Additionally, points (benefits) to popular games can be offered as an incentive to improve dataset. For example, a tie-up with the game "PokemanGo" can offer free poke-points to gamers who can contribute data. Such a system allows "PokemanGo" improve their services by introducing poke-stops at more convincing places.
Grouping the nodes based on the co-ordinates of county boundaries can be used to input the address:county
field in the data set. Also some of the fields in the dataset has to be validated with publicly available verified data for the accuracy of the given dataset.
Laws can be passed for mandatory listing of essential public services such as police stations, courts, hospitals etc in atleast 2 different maping systems.
db=get_db("openstreetmap")
# Top 5 contributing users and their percentage
pipeline = [
{"$group":{"_id":"$created.user",
"count":{"$sum":1}}},
{"$sort" :{"count":-1}},
{"$limit":5}
]
pprint.pprint(list(db.nashville.aggregate(pipeline)))
print('\nwoodpeck_fixbot\t:{0}%'
'\nShawn Noble\t:{1}%'
'\nst1974\t\t:{2}%'
'\nAndrewSnow\t:{3}%'
'\nRub21\t\t:{4}%'.format(round(278223*100/1454600,2),
round(100*170523/1454600,2),
round(96271/1454600*100,2),
round(100*55606/1454600,2),
round(100*53880/1454600,2)))
Further db
queries using shows that there are number of entries (8167 entries) lacking an address for the amenity specified. By grouping, we found that amenity:grave_yard
has maximum number of missing address entries.
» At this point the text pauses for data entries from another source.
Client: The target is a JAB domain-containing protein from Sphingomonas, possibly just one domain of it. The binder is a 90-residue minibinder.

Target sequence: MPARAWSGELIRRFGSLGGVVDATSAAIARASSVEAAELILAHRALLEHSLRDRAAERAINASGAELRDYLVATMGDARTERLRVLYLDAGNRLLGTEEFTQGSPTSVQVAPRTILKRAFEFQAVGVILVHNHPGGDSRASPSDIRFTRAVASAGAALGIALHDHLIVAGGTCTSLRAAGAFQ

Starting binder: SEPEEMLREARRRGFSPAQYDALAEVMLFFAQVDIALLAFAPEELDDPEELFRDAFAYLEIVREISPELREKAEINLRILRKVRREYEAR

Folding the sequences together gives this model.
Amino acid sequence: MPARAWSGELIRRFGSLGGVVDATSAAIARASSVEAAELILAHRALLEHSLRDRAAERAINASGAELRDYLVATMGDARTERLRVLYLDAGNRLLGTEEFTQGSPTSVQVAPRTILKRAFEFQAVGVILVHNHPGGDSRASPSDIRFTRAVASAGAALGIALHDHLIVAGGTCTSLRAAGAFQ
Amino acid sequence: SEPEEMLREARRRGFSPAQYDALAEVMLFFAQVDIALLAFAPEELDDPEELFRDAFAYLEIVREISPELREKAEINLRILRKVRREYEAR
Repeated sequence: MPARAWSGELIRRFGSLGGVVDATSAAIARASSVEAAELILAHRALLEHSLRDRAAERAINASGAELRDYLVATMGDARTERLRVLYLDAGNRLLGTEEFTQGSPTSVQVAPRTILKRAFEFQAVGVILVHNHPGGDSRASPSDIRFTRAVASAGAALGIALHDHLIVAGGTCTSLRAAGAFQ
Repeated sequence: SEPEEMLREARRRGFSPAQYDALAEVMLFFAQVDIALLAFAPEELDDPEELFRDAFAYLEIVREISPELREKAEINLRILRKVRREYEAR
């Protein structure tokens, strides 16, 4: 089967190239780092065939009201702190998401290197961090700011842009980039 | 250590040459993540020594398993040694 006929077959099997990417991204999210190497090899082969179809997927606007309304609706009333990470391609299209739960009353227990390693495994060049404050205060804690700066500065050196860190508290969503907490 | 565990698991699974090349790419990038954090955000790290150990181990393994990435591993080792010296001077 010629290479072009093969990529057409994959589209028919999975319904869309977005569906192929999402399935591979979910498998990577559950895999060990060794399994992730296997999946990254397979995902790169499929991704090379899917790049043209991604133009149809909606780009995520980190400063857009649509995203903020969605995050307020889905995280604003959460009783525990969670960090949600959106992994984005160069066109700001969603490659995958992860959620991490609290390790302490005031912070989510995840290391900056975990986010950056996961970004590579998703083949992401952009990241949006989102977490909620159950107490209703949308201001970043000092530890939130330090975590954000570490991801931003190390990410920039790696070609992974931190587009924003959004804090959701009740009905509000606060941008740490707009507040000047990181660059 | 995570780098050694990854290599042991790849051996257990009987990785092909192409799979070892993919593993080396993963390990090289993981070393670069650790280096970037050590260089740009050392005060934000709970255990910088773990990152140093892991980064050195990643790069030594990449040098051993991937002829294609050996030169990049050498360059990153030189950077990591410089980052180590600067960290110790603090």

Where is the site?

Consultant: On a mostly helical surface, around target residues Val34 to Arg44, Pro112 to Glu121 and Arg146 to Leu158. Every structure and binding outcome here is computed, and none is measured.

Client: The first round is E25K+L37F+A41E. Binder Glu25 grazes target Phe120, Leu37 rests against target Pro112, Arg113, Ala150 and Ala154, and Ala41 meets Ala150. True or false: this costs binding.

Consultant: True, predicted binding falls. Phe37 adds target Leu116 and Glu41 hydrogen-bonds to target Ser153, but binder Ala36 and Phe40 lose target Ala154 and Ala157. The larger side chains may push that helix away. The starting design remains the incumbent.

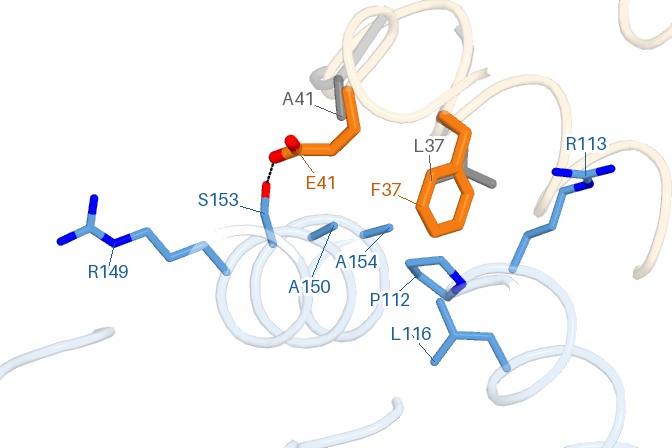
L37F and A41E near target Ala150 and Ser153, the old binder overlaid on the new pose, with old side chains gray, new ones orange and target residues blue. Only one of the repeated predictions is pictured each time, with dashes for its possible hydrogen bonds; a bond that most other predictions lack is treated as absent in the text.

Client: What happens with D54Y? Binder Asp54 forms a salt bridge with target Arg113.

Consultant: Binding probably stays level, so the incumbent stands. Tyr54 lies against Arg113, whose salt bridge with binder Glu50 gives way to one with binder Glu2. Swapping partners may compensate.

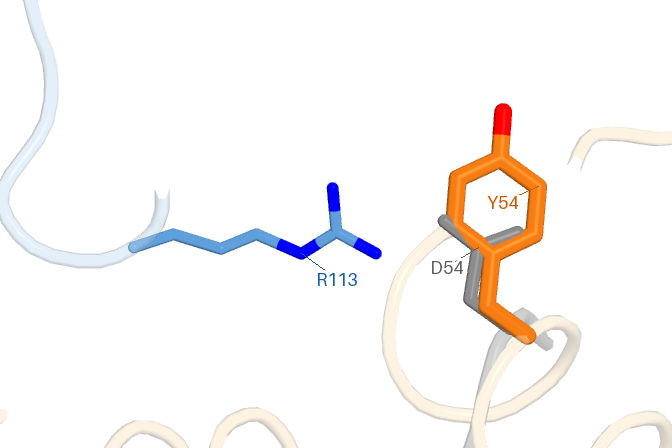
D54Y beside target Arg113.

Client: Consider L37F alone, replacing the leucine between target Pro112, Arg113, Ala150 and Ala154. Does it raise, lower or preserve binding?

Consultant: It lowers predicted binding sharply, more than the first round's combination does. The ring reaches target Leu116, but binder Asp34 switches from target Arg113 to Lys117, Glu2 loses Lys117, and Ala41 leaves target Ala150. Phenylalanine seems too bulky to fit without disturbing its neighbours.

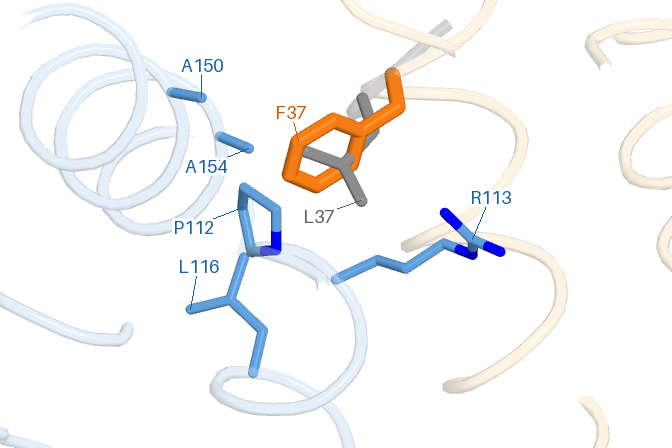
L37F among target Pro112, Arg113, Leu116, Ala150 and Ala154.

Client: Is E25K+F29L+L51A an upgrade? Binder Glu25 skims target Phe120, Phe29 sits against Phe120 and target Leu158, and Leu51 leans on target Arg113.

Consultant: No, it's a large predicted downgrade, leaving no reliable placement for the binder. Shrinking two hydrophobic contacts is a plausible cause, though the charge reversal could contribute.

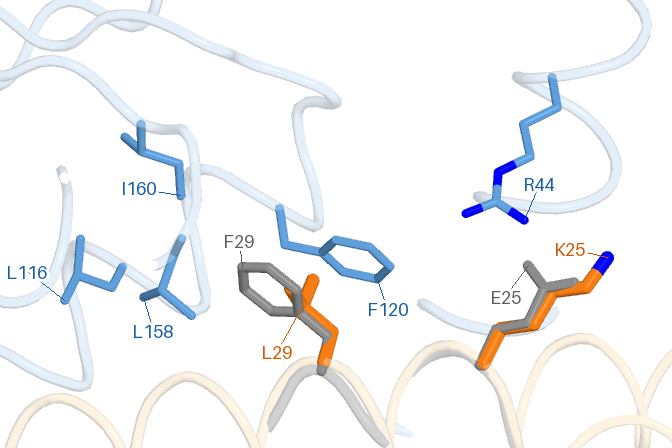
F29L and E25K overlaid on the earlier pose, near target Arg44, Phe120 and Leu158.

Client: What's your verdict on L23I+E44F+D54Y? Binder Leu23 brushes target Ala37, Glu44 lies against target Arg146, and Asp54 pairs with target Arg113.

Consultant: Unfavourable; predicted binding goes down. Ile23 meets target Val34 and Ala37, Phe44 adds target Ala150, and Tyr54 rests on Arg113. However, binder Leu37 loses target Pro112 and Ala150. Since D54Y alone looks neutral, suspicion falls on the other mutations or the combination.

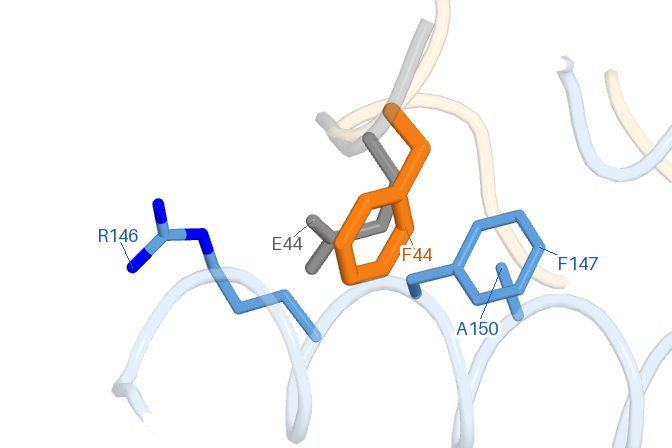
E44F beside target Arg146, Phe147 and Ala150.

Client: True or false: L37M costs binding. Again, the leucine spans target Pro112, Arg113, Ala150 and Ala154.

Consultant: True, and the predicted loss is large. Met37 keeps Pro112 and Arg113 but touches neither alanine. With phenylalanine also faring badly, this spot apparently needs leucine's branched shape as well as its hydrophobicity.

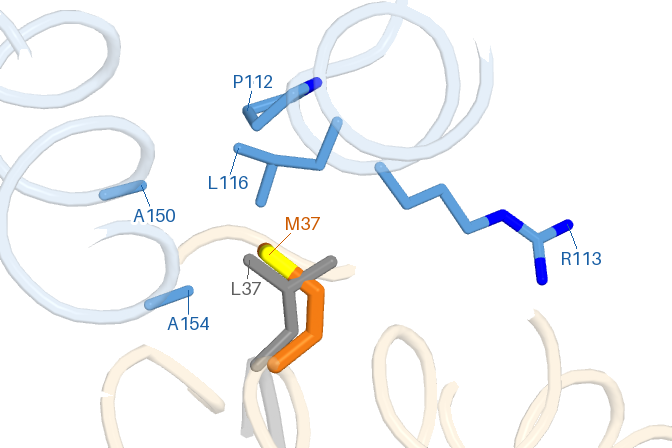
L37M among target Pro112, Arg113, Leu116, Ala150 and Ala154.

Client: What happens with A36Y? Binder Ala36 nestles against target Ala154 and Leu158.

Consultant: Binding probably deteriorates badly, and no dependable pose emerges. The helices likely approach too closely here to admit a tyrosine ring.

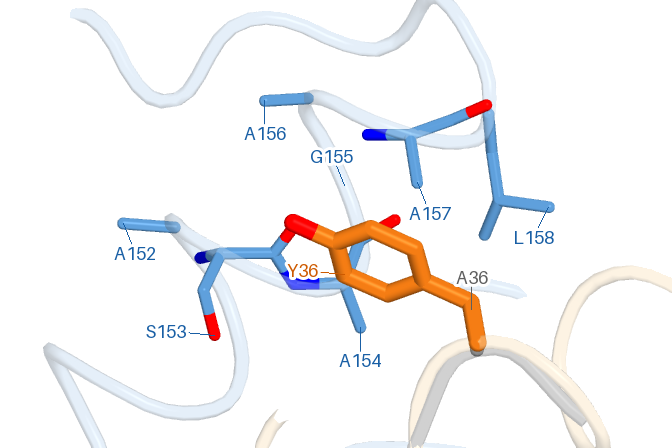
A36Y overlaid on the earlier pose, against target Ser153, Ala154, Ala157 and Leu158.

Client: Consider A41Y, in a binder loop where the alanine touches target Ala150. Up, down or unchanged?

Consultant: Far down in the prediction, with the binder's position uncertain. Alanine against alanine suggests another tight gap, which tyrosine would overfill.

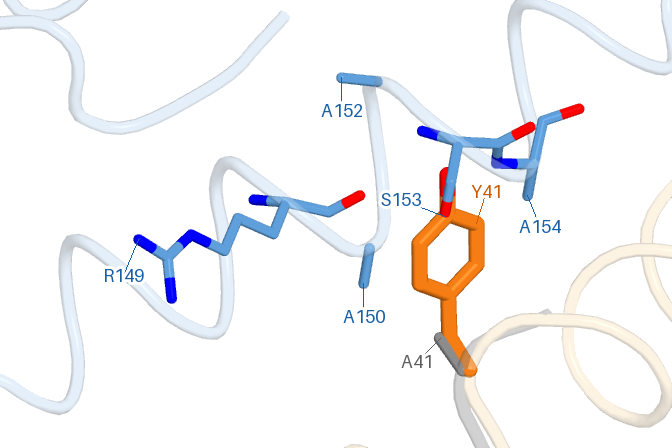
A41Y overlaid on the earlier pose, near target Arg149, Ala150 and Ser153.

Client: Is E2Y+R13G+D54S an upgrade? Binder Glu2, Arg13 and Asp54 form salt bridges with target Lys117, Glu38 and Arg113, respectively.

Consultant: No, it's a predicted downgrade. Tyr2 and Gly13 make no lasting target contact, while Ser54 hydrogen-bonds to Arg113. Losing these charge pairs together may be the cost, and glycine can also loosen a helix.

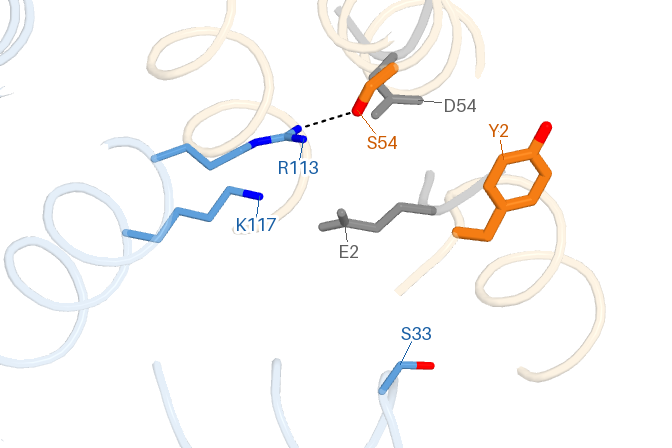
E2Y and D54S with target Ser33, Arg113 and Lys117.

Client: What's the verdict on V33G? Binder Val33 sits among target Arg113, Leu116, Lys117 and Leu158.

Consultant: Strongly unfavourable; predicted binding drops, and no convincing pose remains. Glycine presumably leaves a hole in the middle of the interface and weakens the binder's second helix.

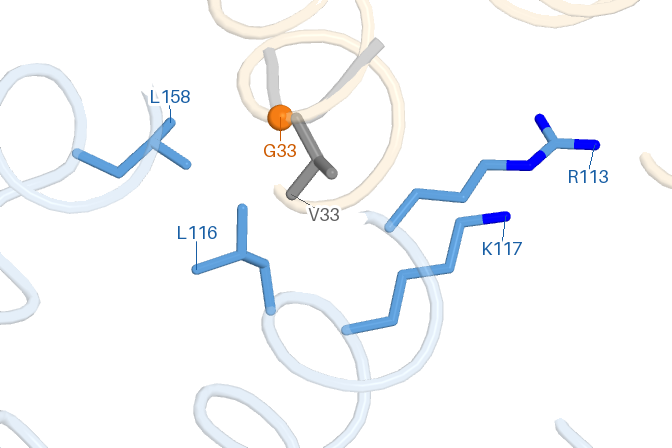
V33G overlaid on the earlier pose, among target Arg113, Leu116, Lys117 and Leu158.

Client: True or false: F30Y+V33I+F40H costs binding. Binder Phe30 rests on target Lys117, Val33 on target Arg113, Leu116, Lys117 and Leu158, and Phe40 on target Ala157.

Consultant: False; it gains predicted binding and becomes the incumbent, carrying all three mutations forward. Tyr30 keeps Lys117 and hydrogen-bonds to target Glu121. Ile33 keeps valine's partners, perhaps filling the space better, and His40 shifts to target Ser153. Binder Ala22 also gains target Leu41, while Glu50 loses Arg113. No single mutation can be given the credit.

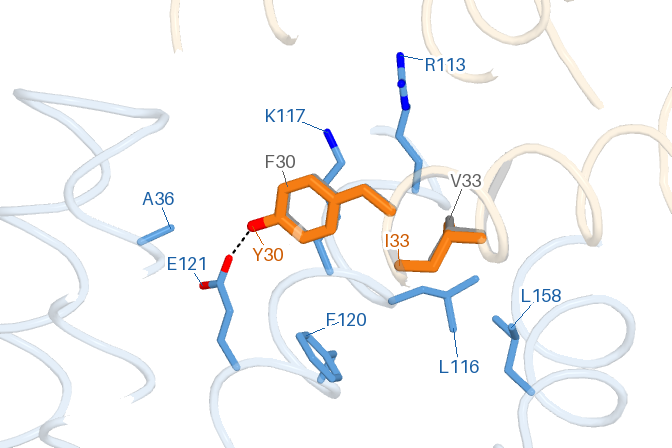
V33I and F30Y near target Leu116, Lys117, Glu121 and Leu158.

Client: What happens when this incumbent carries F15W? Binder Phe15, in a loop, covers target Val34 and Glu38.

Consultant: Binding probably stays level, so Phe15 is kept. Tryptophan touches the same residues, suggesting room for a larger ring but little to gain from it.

# Number of nodes with amenities but no address
pipeline = [
{"$match":{"type":"node",
"amenity":{"$exists":1},
"address":{"$exists":0}}},
{"$count":"amenities_with_no_address"}
]
pprint.pprint(db.nashville.aggregate(pipeline))
# Number of nodes with amenities(grouped) but no address
pipeline = [
{"$match":{"type":"node"}},
{"$match":{"amenity":{"$exists":1}}},
{"$match":{"address":{"$exists":0}}},
{"$group":{"_id":"$amenity",
"count":{"$sum":1}}},
{"$sort" :{"count":-1}},
{"$limit":5}
]
pprint.pprint(db.nashville.aggregate(pipeline))
# Number of references in each node type
pipeline = [
{"$unwind" :"$ref"},
{"$group":{"_id":"$type",
"count":{"$sum":1}}},
{"$sort" :{"count":-1}}
]
print(db.nashville.aggregate(pipeline))
total=1422876+15216
print('\nway\t\t:{0}%'
'\nrelation\t:{1}%'.format(round(1422876*100/total,2),
round(15216*100/total,2)))
It is shown that grave_yard
is the top amenity [largest no. of entries] mentioned in the data set.
# Top 5 amenities occuring in the data
pipeline = [
{"$match":{"amenity":{"$exists":1}}},
{"$group":{"_id":"$amenity",
"count":{"$sum":1}}},
{"$sort" :{"count":-1}},
{"$limit":5}
]
pprint.pprint(db.nashville.aggregate(pipeline))
The most comonly occuring area codes are identified: 931
and 615
.
# 2 most commonly occuring area codes
pipeline = [
{"$unwind" :"$phone"},
{"$group":{"_id":"$phone",
"count":{"$sum":1}}},
{"$sort" :{"count":-1}},
{"$limit":2}
]
print(list(db.nashville.aggregate(pipeline)))
A thorough review of the data wrangling process is shown along with inserting cleaned data into MongoDB database. All required queries are performed along with new additional queries. We have also included certain suggestions on improving the missing data and also to monetize the data.